*** Opening Provided information ***
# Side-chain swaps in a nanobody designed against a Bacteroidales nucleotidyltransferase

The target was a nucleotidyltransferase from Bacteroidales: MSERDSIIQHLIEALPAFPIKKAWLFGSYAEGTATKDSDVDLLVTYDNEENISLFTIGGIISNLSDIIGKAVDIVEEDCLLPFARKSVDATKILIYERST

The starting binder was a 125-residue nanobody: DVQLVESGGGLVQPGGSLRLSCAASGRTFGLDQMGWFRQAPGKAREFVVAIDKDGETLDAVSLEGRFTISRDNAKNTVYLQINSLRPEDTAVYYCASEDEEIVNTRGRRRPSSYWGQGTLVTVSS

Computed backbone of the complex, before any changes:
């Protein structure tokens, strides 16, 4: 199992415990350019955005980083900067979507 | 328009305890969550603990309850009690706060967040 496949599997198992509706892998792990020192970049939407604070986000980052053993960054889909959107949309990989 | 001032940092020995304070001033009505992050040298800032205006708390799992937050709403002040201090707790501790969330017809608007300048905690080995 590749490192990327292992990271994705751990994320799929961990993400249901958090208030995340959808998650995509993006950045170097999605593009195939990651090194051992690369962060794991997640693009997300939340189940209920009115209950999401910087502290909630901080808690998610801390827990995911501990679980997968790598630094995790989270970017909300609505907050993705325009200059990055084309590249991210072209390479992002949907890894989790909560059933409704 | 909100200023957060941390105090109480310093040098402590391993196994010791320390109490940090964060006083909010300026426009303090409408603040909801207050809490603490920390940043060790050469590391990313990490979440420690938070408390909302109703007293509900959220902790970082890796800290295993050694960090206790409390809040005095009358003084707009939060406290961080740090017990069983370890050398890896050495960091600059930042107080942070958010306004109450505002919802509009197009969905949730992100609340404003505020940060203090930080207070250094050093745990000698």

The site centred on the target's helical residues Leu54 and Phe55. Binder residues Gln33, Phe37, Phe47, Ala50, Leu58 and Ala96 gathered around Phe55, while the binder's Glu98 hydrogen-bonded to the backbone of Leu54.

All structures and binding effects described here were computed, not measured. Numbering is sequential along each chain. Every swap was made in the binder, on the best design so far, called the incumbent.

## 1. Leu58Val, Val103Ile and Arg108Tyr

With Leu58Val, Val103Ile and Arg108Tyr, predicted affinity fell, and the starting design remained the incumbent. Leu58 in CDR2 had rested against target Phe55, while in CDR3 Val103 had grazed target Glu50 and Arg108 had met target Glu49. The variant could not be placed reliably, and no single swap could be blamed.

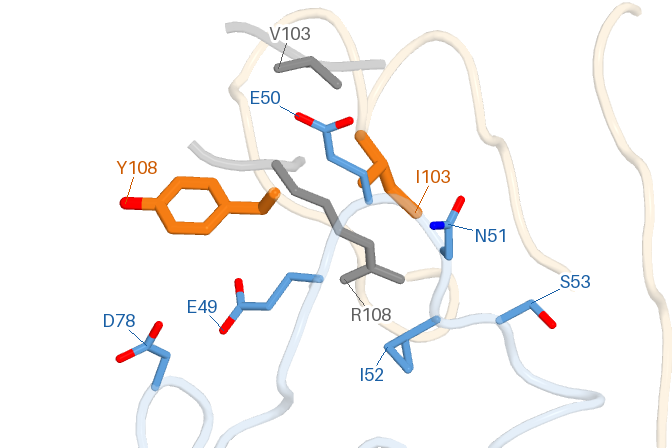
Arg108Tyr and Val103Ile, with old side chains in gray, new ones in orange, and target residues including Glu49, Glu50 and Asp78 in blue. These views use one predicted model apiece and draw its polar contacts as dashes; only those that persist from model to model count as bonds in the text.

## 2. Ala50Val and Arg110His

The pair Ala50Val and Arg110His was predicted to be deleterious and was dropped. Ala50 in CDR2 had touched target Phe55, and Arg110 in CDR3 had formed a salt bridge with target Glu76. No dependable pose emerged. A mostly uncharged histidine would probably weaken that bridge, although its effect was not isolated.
*** Closing Provided information ***
> Task item
An answer that restates all the entries exactly and drops the images is what is needed.

> Task response
# Side-chain swaps in a nanobody designed against a Bacteroidales nucleotidyltransferase

The target was a nucleotidyltransferase from Bacteroidales: MSERDSIIQHLIEALPAFPIKKAWLFGSYAEGTATKDSDVDLLVTYDNEENISLFTIGGIISNLSDIIGKAVDIVEEDCLLPFARKSVDATKILIYERST

The starting binder was a 125-residue nanobody: DVQLVESGGGLVQPGGSLRLSCAASGRTFGLDQMGWFRQAPGKAREFVVAIDKDGETLDAVSLEGRFTISRDNAKNTVYLQINSLRPEDTAVYYCASEDEEIVNTRGRRRPSSYWGQGTLVTVSS

Computed backbone of the complex, before any changes:
């Protein structure tokens, strides 16, 4: 199992415990350019955005980083900067979507 | 328009305890969550603990309850009690706060967040 496949599997198992509706892998792990020192970049939407604070986000980052053993960054889909959107949309990989 | 001032940092020995304070001033009505992050040298800032205006708390799992937050709403002040201090707790501790969330017809608007300048905690080995 590749490192990327292992990271994705751990994320799929961990993400249901958090208030995340959808998650995509993006950045170097999605593009195939990651090194051992690369962060794991997640693009997300939340189940209920009115209950999401910087502290909630901080808690998610801390827990995911501990679980997968790598630094995790989270970017909300609505907050993705325009200059990055084309590249991210072209390479992002949907890894989790909560059933409704 | 909100200023957060941390105090109480310093040098402590391993196994010791320390109490940090964060006083909010300026426009303090409408603040909801207050809490603490920390940043060790050469590391990313990490979440420690938070408390909302109703007293509900959220902790970082890796800290295993050694960090206790409390809040005095009358003084707009939060406290961080740090017990069983370890050398890896050495960091600059930042107080942070958010306004109450505002919802509009197009969905949730992100609340404003505020940060203090930080207070250094050093745990000698």

The site centred on the target's helical residues Leu54 and Phe55. Binder residues Gln33, Phe37, Phe47, Ala50, Leu58 and Ala96 gathered around Phe55, while the binder's Glu98 hydrogen-bonded to the backbone of Leu54.

All structures and binding effects described here were computed, not measured. Numbering is sequential along each chain. Every swap was made in the binder, on the best design so far, called the incumbent.

## 1. Leu58Val, Val103Ile and Arg108Tyr

With Leu58Val, Val103Ile and Arg108Tyr, predicted affinity fell, and the starting design remained the incumbent. Leu58 in CDR2 had rested against target Phe55, while in CDR3 Val103 had grazed target Glu50 and Arg108 had met target Glu49. The variant could not be placed reliably, and no single swap could be blamed.

Arg108Tyr and Val103Ile, with old side chains in gray, new ones in orange, and target residues including Glu49, Glu50 and Asp78 in blue. These views use one predicted model apiece and draw its polar contacts as dashes; only those that persist from model to model count as bonds in the text.

## 2. Ala50Val and Arg110His

The pair Ala50Val and Arg110His was predicted to be deleterious and was dropped. Ala50 in CDR2 had touched target Phe55, and Arg110 in CDR3 had formed a salt bridge with target Glu76. No dependable pose emerged. A mostly uncharged histidine would probably weaken that bridge, although its effect was not isolated.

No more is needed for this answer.